Source data:

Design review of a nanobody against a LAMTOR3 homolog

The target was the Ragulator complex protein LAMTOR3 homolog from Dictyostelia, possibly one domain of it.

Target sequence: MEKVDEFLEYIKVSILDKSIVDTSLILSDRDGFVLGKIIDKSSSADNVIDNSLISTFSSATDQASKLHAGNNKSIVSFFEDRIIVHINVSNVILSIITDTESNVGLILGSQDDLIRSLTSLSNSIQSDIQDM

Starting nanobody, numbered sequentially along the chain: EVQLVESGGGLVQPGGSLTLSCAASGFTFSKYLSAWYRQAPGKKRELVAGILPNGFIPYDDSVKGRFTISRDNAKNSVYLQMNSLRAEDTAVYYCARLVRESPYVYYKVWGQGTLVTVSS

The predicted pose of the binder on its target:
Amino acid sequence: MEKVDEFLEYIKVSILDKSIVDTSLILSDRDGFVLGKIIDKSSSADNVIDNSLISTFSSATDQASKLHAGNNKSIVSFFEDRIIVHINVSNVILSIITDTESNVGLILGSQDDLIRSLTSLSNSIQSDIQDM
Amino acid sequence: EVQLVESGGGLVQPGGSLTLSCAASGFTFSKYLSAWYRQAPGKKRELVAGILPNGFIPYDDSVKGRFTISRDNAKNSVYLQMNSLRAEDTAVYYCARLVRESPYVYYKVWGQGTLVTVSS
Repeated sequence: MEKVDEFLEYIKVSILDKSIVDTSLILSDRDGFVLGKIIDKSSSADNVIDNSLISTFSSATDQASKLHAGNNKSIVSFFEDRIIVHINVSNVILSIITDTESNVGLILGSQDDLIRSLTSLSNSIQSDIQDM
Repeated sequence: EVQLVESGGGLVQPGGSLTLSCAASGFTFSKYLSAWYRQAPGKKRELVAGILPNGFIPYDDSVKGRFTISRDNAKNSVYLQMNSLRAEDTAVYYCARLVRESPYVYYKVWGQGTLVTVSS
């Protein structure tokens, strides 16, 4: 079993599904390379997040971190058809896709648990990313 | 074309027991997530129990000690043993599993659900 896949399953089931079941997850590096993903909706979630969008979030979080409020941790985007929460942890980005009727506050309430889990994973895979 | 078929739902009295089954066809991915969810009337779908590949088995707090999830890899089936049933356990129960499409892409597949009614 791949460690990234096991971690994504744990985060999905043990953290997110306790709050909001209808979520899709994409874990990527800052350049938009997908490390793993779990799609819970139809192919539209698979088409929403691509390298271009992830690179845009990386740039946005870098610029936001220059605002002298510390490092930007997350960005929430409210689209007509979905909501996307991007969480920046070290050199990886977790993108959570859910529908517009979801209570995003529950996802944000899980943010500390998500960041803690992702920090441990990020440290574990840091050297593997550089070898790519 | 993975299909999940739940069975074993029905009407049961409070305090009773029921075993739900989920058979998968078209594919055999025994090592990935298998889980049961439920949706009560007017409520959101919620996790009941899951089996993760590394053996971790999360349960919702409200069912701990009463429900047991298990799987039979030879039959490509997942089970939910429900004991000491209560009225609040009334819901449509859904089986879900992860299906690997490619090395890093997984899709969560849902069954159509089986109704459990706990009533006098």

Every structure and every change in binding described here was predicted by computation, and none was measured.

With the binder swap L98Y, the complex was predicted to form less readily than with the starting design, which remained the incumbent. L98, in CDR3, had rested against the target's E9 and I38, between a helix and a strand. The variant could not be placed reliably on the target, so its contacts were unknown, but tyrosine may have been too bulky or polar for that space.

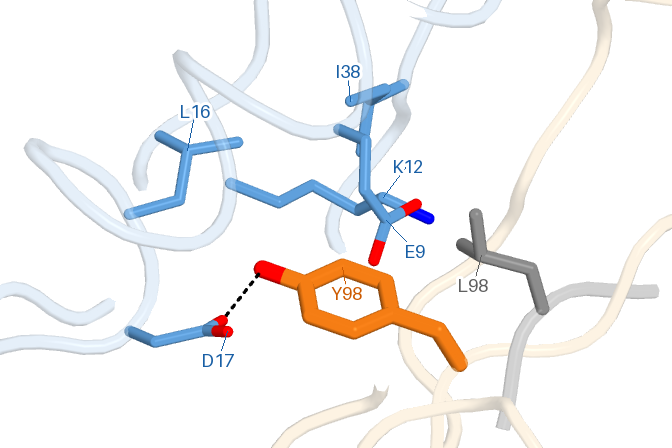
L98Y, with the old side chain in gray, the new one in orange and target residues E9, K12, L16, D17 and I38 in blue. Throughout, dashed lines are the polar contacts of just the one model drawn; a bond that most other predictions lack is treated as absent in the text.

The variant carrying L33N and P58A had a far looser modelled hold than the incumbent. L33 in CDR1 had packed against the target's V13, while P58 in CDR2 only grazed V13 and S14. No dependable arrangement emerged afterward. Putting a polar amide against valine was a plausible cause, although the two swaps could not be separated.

* * *

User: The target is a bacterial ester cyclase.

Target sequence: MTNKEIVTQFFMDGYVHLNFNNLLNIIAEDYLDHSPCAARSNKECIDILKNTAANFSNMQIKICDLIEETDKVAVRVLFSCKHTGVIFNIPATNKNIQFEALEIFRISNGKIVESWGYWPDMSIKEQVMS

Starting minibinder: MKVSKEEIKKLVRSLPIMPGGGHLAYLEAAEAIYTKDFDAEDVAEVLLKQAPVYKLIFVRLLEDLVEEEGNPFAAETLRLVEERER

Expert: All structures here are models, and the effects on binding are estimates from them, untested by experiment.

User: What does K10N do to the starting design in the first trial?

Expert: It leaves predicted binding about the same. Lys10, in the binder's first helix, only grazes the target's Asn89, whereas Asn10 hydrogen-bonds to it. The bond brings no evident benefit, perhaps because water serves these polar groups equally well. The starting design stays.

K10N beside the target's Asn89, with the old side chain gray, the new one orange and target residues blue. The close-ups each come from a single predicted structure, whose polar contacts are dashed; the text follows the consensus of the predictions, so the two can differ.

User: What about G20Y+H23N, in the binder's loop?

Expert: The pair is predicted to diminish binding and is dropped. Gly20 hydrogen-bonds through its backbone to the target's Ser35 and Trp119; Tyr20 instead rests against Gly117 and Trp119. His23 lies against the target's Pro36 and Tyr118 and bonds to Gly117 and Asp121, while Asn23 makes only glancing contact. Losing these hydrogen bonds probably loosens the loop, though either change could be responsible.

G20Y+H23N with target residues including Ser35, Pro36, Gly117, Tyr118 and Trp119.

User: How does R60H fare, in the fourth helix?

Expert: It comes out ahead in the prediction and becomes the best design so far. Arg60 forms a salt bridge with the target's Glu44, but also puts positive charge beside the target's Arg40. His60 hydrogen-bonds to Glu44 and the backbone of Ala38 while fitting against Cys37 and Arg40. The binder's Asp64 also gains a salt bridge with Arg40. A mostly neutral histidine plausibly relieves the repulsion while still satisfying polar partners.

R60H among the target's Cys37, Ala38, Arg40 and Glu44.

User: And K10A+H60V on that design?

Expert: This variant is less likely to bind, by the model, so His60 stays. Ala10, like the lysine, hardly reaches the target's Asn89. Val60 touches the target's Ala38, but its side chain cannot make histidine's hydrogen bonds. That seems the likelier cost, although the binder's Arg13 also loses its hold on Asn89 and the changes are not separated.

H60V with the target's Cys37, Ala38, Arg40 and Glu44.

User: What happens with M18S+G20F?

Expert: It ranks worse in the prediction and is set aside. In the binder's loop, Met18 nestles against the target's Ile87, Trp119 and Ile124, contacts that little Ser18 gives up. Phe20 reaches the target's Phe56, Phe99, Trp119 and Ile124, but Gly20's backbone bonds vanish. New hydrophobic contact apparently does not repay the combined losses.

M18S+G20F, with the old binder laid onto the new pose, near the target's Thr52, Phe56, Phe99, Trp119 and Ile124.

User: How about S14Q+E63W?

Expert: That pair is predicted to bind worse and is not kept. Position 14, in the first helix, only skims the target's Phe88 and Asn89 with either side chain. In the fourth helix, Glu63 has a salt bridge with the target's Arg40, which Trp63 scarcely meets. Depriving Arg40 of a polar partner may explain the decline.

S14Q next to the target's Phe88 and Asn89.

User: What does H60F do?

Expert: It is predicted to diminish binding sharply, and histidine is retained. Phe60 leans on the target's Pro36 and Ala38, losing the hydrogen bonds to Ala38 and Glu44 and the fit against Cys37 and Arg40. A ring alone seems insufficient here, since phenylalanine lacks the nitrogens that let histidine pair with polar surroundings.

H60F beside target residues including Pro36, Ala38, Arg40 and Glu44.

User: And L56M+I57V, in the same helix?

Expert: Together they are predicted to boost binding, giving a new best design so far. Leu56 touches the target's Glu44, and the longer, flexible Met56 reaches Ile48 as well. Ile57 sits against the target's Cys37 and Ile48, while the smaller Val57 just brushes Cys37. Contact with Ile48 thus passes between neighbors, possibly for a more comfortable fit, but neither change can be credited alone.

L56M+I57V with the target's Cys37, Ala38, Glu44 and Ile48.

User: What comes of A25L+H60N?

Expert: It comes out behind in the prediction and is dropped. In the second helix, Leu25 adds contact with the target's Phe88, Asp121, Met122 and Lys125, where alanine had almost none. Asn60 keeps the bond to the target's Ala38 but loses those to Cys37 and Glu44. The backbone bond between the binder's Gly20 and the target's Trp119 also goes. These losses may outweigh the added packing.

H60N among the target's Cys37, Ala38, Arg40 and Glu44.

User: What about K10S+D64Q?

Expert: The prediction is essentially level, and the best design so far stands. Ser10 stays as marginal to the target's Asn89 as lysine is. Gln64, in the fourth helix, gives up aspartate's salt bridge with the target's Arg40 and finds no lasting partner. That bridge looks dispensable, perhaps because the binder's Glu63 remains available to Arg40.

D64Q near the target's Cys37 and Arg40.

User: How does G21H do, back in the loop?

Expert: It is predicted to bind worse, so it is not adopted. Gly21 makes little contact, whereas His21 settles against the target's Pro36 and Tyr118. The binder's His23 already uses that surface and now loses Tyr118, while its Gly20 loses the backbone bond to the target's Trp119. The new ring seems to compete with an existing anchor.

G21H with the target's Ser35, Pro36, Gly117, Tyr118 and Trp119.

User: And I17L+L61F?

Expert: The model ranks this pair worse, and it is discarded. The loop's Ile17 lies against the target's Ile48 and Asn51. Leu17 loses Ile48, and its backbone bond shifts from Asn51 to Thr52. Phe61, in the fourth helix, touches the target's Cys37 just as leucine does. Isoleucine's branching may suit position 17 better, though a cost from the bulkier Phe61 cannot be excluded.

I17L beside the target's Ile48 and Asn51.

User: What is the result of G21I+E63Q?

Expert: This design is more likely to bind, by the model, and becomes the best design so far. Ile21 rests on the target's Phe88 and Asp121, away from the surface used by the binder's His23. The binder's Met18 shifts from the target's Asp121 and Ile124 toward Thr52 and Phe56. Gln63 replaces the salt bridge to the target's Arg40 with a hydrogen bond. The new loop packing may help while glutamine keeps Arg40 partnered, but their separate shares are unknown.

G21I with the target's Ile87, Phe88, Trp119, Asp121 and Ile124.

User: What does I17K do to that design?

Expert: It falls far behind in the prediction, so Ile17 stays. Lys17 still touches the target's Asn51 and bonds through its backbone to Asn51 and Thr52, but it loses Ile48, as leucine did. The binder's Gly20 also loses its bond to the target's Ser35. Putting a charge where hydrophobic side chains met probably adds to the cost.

- Task item -
From the entries above, copy out every line where the string "orange" appears.

- Response to the exercise -
L98Y, with the old side chain in gray, the new one in orange and target residues E9, K12, L16, D17 and I38 in blue. Throughout, dashed lines are the polar contacts of just the one model drawn; a bond that most other predictions lack is treated as absent in the text.
K10N beside the target's Asn89, with the old side chain gray, the new one orange and target residues blue. The close-ups each come from a single predicted structure, whose polar contacts are dashed; the text follows the consensus of the predictions, so the two can differ.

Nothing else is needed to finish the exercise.